Pour rappel, la wilaya d'Oran avait consacré une enveloppe de 100 milliards de centimes pour la réalisation de parkings à étages, dans le cadre du programme de développement complémentaire décidé par le président de la République au lendemain de sa visite à Oran. Sur les neuf parkings à étages programmés à l'intérieur du tissu urbain, la wilaya s'est ainsi engagée à réaliser trois parkings qui deviendront sa propriété. Concernant le reste des parkings, la wilaya a opté pour l'adjudication au profit d'investisseurs intéressés par ce créneau.
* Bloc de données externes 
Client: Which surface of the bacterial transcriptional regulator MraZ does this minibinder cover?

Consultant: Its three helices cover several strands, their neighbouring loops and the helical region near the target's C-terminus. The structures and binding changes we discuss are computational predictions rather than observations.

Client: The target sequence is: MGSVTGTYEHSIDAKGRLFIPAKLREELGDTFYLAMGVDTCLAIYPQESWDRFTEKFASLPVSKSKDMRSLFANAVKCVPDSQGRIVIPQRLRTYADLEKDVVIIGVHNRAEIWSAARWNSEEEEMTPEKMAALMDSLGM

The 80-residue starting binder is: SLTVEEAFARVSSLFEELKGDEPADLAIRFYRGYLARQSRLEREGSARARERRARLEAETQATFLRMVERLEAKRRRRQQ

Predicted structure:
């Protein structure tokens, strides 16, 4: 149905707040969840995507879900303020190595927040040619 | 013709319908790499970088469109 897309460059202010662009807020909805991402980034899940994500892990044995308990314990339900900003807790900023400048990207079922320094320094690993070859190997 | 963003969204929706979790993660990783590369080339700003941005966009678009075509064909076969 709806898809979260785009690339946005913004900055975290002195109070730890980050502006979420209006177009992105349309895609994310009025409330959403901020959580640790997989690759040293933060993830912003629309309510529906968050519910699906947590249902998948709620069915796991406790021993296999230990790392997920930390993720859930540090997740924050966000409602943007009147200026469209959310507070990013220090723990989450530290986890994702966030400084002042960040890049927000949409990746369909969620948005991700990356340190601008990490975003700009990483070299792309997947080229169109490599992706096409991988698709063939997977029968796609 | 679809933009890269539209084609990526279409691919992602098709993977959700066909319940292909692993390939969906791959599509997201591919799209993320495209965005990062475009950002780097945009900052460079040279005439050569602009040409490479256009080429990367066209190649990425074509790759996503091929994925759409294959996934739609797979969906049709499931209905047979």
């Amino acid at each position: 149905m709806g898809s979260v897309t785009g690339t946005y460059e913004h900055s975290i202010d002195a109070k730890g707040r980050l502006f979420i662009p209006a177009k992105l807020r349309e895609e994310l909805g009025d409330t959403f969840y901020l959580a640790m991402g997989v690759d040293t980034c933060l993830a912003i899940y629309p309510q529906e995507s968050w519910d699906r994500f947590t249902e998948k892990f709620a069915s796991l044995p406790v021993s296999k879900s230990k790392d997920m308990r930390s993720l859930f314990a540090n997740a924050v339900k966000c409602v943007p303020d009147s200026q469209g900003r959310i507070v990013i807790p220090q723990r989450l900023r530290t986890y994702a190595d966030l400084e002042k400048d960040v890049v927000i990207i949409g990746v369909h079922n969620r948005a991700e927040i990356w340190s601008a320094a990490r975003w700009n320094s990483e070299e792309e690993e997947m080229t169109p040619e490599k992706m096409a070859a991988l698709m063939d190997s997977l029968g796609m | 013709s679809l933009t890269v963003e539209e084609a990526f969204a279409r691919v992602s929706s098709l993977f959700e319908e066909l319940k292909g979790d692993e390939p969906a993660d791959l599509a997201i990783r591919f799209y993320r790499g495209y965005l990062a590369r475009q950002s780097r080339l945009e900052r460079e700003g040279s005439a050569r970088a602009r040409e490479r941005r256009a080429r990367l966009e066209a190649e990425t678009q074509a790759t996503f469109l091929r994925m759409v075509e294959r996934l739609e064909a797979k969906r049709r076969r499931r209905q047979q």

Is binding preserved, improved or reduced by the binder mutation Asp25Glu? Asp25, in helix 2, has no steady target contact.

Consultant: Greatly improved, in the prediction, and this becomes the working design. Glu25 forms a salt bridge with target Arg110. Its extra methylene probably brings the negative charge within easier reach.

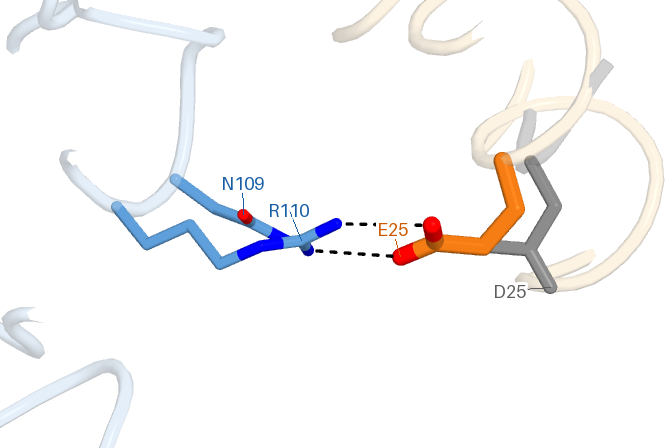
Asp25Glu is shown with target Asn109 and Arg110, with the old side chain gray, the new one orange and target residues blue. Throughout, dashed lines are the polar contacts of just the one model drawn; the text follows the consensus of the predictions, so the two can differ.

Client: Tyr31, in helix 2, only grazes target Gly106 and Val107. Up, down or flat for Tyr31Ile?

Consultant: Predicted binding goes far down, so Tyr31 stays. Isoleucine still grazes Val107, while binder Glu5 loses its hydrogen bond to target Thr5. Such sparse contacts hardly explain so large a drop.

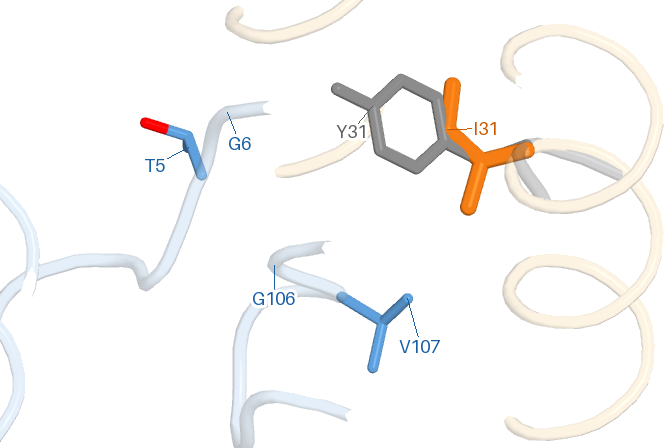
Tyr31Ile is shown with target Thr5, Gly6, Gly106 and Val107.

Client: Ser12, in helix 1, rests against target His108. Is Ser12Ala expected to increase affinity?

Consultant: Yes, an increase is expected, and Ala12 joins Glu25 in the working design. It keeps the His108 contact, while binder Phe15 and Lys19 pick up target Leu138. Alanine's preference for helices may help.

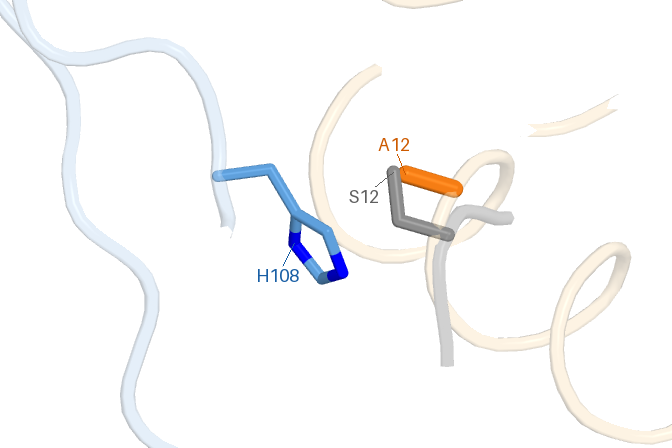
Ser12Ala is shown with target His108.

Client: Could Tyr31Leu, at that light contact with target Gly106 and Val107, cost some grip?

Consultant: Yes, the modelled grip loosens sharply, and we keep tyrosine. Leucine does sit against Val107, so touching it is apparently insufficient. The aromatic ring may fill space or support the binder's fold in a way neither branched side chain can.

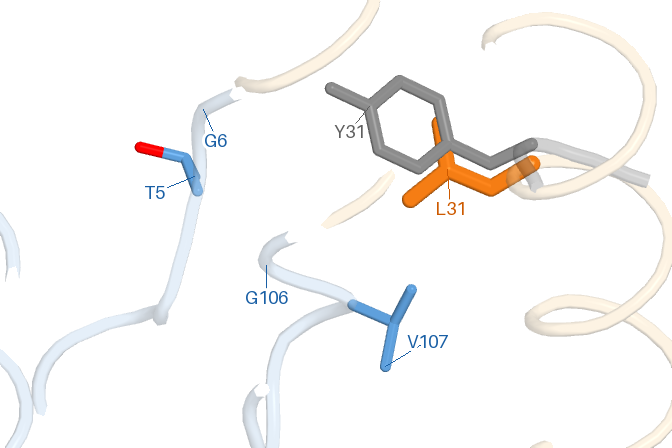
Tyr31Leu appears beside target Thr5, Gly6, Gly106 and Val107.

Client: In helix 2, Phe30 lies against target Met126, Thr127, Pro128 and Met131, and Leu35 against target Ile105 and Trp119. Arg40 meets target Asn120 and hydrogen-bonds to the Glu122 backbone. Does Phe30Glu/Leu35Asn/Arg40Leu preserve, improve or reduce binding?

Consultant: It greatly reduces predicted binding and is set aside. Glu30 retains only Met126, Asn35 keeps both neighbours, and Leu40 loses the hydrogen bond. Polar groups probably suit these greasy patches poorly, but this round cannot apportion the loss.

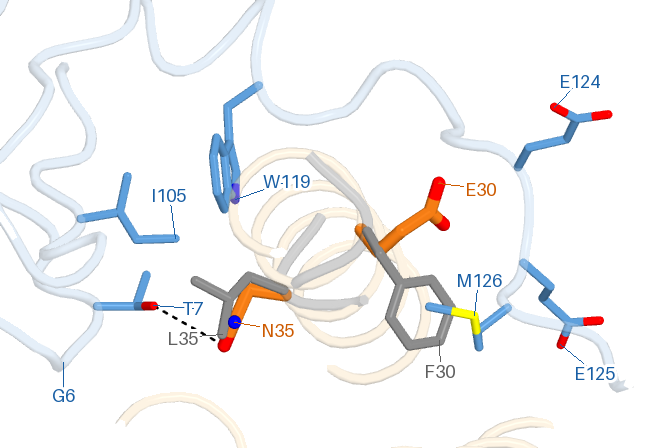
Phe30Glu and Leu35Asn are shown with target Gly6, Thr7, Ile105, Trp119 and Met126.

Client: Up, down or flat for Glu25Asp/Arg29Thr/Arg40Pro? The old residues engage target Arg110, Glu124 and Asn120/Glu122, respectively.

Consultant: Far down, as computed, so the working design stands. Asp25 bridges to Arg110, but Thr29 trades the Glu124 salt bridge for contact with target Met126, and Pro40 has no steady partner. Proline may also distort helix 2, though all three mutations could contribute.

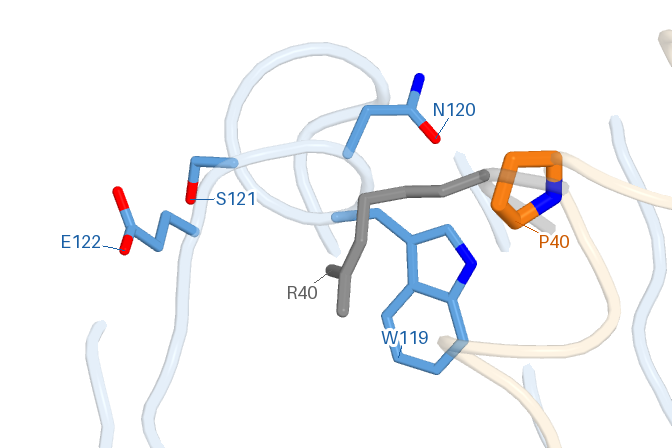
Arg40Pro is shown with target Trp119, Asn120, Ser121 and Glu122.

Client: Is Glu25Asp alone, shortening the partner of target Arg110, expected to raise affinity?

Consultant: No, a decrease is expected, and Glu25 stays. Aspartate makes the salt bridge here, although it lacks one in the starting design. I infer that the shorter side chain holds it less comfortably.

Cependant, en 2006, le wali d'Oran avait annoncé l'ouverture de l'investissement dans la réalisation de parkings à étages et d'autres en sous-sol. Cette décision faisait suite à l'étude de faisabilité du projet du tramway d'Oran, notamment en ce qui concerne les problèmes de stationnement dans la ville d'Oran et le manque cruel de parkings. Le projet était de régler ce problème avant la réception du projet du tramway, afin de lui permettre de circuler en toute sécurité. Cependant, en 2012, aucun des cinq parkings à étages programmés à Oran n'a vu le jour et les premiers essais du tramway devraient débuter le mois prochain. Oran, répétons-le, manque cruellement de grands parkings et, souvent, la circulation devient impossible à cause des stationnements anarchiques. Toujours en 2006, les avis d'appel d'offres pour la construction de 6 parkings à étages avaient été déclarés infructueux. Les investisseurs potentiels étaient plus attirés par la construction de centres commerciaux que de parkings. Le cahier des charges des parkings à étages prévoit une trentaine de locaux commerciaux par parking, mais les rares investisseurs exigeaient une centaine.